Learning about passivity from data
Alexandre Sanfelici Bazanella
TL;DR
The paper tackles the problem of identifying a storage function for passive systems directly from data, avoiding reliance on a detailed model. It proposes a data-driven approach that parameterizes the storage function as $S(x)=\theta^T\phi(x)$ and recovers $\theta$ via a linear program that enforces passivity constraints over collected input/state/output data, with a windowing parameter $T$ to mitigate noise. The method is demonstrated on a pendulum benchmark, recovering a storage function close to the theoretical one and showing robustness to noise when using larger windows; it also demonstrates several passivity-based tasks, including feedback certification, estimation of $L_f S$, DoA estimation, and damping control, all without full system identification.

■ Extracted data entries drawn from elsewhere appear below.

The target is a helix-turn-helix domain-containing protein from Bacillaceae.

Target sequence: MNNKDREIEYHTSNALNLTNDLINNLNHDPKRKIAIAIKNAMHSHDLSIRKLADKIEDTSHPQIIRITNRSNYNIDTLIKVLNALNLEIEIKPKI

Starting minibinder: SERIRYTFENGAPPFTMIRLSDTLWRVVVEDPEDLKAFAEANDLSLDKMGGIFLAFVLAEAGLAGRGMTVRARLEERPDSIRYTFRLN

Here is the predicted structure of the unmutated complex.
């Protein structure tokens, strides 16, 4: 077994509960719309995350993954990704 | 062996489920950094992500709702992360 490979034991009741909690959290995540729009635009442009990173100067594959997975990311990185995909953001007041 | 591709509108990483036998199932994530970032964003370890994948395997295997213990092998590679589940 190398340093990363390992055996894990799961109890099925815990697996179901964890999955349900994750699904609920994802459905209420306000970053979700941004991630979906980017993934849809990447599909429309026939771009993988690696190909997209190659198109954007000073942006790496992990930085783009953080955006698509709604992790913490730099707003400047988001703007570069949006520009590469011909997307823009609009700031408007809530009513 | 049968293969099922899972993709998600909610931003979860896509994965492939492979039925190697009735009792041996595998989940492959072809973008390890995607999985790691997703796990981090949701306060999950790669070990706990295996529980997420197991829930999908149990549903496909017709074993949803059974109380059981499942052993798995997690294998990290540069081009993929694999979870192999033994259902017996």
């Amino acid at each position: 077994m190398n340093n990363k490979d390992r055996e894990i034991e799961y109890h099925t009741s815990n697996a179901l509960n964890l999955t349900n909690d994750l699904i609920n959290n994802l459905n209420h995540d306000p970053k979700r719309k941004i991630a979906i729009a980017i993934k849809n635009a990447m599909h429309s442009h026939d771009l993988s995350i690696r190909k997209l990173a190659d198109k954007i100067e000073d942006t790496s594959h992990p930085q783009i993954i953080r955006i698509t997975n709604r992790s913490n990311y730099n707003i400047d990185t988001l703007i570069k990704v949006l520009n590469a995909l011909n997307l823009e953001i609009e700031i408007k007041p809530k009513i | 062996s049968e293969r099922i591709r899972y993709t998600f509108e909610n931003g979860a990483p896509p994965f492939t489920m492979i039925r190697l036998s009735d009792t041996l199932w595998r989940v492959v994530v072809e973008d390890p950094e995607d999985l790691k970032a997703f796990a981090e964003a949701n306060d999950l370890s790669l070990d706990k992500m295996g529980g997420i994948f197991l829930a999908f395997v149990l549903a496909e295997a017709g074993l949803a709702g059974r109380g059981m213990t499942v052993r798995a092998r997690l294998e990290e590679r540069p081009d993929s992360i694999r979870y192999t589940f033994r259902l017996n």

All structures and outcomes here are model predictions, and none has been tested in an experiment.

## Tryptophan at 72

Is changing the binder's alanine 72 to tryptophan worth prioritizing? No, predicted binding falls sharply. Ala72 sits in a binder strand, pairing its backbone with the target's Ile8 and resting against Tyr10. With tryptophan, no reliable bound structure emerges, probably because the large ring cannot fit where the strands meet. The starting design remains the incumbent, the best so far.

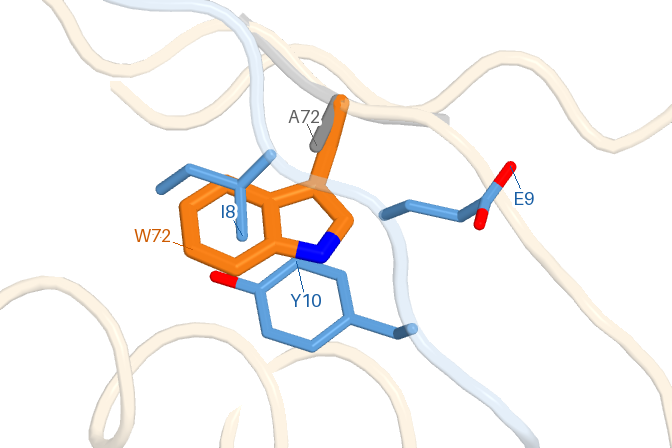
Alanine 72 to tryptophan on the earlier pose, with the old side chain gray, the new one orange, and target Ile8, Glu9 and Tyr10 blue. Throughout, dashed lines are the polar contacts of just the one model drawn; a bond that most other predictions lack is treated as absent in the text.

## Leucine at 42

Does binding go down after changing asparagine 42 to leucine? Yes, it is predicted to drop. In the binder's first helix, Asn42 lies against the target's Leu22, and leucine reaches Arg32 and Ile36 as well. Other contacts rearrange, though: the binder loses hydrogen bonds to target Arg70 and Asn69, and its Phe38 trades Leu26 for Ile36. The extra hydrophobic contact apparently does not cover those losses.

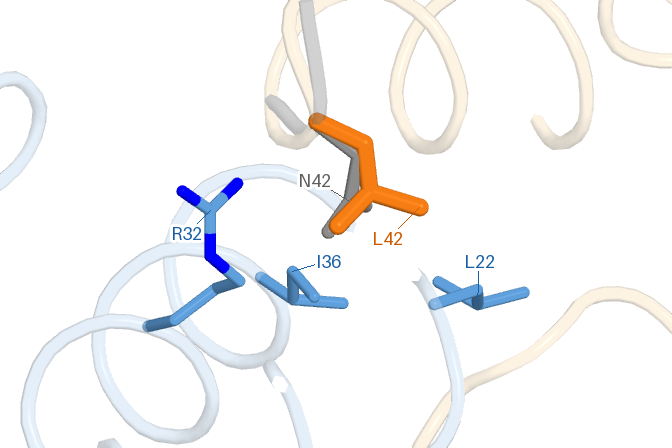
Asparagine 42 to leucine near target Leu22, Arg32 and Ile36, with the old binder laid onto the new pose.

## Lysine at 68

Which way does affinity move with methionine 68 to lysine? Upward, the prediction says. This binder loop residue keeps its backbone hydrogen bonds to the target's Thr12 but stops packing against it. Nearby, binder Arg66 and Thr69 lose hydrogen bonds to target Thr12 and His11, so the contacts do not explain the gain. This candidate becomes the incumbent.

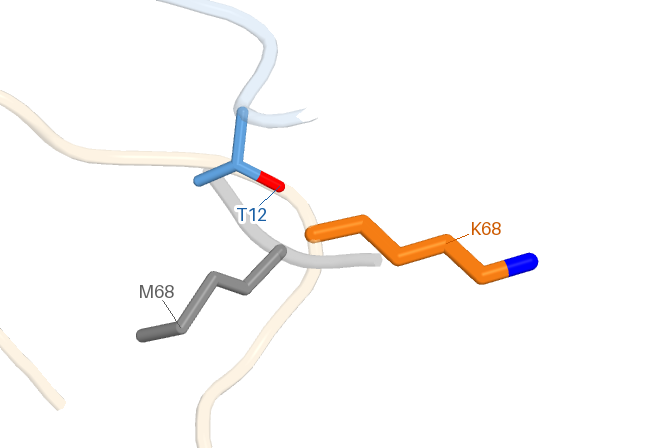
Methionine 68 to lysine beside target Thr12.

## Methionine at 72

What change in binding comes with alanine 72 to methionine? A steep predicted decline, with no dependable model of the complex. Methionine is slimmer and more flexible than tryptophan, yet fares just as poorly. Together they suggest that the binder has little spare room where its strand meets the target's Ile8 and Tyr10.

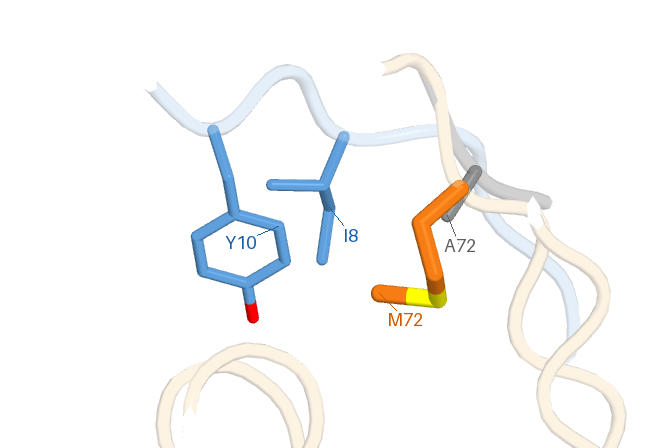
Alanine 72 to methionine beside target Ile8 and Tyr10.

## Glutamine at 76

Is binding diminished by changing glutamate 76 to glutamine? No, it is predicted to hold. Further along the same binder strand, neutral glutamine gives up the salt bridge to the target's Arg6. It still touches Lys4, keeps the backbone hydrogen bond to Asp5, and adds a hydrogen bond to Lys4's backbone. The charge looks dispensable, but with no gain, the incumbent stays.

The approach provides a practical, model-free framework for passivity analysis and controller design, with potential applicability to a wide range of nonlinear systems where the model is uncertain or unavailable.
Abstract
This paper presents a data-driven methodology to estimate the storage function of a passive system. The methodology consists in parametrizing the storage function with a dictionary then running a linear program. Results on a benchmark are presented to illustrate its properties, including its robustness to noise. Various uses of the storage function that do not require knowledge of a model are also discussed.